MSPB and EEOC Question: Can the Agency make a Federal employee take leave indefinitely?
If an Agency places an employee on indefinite enforced leave, the MSPB may have jurisdiction to review this action.
Typically, an Agency will place an employee on enforced leave, pending the results of a voluntary or involuntary application for medical/disability retirement, or in other scenarios where the Agency has questions (legitimate or not) about an employee’s medical inability to perform the essential functions of the job.
An Agency may place an employee on enforced leave pending inquiry to see whether he has become medially able to work. However, once an agency learns that the employee is fit for duty, the employee must be restored immediately to active duty status.
Enforced leave might be appropriate when the Agency believes that the employee’s retention on active duty could result in damage to federal property, or be detrimental to governmental interests, or be injurious to the employee, his fellow workers, or the public.
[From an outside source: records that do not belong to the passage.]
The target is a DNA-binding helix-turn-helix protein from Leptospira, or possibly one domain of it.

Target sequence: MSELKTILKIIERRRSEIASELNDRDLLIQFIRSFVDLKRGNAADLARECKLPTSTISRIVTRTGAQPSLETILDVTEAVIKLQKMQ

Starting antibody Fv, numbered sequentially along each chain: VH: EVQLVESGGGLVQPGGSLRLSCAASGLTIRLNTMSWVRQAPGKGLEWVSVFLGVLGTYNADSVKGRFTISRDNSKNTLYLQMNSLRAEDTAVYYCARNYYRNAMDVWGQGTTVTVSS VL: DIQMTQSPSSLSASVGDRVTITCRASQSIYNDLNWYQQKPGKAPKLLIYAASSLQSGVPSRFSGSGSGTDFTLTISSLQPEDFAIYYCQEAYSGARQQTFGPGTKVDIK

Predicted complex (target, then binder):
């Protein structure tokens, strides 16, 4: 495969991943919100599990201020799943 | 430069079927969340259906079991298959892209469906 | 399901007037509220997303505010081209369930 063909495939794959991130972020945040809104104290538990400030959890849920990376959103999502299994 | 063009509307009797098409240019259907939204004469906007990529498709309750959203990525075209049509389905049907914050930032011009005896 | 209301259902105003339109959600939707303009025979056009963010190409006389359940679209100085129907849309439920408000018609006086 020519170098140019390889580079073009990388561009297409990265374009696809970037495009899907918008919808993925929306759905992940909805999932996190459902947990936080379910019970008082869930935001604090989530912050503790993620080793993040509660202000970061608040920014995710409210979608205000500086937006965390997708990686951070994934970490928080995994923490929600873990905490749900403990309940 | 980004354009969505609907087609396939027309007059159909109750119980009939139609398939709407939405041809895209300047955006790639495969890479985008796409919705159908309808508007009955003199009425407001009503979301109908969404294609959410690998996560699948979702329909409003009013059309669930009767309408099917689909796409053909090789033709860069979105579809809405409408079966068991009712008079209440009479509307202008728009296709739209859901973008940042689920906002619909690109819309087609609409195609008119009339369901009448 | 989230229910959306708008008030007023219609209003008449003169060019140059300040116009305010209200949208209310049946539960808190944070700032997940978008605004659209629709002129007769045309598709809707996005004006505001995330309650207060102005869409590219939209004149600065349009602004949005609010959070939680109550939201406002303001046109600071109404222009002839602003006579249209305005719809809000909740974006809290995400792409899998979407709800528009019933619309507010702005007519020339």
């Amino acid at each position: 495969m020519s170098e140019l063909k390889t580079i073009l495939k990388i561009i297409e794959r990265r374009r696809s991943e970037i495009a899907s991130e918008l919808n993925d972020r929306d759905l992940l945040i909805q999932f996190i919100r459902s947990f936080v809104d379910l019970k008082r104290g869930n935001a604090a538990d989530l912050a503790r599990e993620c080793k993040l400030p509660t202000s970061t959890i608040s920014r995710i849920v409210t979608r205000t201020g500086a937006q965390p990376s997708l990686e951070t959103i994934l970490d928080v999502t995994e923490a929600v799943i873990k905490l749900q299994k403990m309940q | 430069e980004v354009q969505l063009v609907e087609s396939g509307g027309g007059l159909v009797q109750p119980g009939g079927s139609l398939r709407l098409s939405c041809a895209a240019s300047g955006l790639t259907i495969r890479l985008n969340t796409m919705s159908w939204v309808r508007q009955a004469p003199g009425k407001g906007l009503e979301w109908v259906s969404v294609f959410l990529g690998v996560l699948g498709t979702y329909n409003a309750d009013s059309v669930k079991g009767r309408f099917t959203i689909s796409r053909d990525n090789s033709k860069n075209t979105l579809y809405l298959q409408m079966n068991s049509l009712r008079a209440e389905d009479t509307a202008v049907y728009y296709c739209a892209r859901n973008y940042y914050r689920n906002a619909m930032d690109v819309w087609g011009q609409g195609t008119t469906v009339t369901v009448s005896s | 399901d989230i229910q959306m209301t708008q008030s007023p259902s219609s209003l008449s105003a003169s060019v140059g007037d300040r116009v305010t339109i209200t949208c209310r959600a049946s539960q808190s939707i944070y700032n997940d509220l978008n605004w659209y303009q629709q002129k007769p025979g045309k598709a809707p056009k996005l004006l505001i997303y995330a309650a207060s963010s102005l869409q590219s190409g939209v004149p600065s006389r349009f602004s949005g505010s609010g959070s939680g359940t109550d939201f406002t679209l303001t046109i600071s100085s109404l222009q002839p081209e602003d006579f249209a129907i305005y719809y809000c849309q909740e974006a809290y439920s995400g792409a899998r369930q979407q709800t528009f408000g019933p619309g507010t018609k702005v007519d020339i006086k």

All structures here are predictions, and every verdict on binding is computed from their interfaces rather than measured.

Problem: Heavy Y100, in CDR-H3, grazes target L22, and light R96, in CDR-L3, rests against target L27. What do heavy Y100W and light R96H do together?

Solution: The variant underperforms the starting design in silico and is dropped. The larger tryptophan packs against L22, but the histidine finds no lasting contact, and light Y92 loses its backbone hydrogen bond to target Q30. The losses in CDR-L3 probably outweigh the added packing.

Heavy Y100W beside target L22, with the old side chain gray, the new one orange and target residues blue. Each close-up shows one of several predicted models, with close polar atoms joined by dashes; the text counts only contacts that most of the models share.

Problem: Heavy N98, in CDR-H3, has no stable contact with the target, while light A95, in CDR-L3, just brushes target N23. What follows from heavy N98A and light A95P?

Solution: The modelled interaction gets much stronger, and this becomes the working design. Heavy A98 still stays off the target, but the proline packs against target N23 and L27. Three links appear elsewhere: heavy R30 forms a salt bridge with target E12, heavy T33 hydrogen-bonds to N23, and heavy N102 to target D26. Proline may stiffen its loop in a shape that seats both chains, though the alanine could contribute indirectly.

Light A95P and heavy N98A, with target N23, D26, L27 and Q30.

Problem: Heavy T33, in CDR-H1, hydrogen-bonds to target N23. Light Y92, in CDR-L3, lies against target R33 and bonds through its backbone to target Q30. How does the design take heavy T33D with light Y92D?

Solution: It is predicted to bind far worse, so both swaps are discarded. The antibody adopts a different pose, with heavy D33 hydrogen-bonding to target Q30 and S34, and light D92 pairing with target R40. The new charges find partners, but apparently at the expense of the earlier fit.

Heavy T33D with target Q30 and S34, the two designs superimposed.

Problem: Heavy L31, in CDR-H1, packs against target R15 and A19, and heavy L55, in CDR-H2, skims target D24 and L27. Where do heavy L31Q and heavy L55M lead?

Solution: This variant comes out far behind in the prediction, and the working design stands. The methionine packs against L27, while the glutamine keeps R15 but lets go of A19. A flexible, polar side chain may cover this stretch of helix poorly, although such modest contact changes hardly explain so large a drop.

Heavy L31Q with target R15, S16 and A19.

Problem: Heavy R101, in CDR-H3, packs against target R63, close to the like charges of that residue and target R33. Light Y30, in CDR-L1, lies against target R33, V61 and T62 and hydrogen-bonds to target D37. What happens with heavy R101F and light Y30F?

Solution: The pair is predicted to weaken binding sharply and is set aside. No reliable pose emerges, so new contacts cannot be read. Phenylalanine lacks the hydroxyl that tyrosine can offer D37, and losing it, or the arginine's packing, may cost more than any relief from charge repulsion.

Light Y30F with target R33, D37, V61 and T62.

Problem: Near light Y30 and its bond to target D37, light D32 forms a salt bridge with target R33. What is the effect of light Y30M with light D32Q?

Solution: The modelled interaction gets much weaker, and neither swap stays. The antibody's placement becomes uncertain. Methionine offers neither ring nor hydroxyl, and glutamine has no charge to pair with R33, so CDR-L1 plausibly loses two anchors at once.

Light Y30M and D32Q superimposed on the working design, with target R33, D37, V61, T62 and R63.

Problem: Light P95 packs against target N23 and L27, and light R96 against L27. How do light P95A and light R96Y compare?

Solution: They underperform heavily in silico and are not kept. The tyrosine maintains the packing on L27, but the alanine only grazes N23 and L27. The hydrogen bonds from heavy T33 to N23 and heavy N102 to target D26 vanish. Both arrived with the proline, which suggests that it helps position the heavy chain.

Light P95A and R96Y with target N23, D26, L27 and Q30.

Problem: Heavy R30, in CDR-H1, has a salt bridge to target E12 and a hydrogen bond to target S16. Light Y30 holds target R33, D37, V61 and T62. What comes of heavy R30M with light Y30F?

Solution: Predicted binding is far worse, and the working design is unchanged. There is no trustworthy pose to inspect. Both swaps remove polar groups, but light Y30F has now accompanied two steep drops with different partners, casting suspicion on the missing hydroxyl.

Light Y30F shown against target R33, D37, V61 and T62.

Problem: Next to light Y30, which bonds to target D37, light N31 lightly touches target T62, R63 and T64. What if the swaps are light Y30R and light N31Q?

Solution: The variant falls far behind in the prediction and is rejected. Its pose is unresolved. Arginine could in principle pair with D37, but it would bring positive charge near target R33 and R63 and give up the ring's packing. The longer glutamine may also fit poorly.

However, indefinite enforced leave is almost always tantamount to depriving the worker of a job, when there is no review other than the Agency’s own arbitrary choice to change its mind that the employee can perform his job. This is even more true when the employee is ready, willing and able to work.
Consult an attorney familiar with the law and procedure of the MSPB and EEOC if you have been required to take a Fitness for Duty exam, or if you have been directed to take annual or sick leave or LWOP for an indefinite period of time.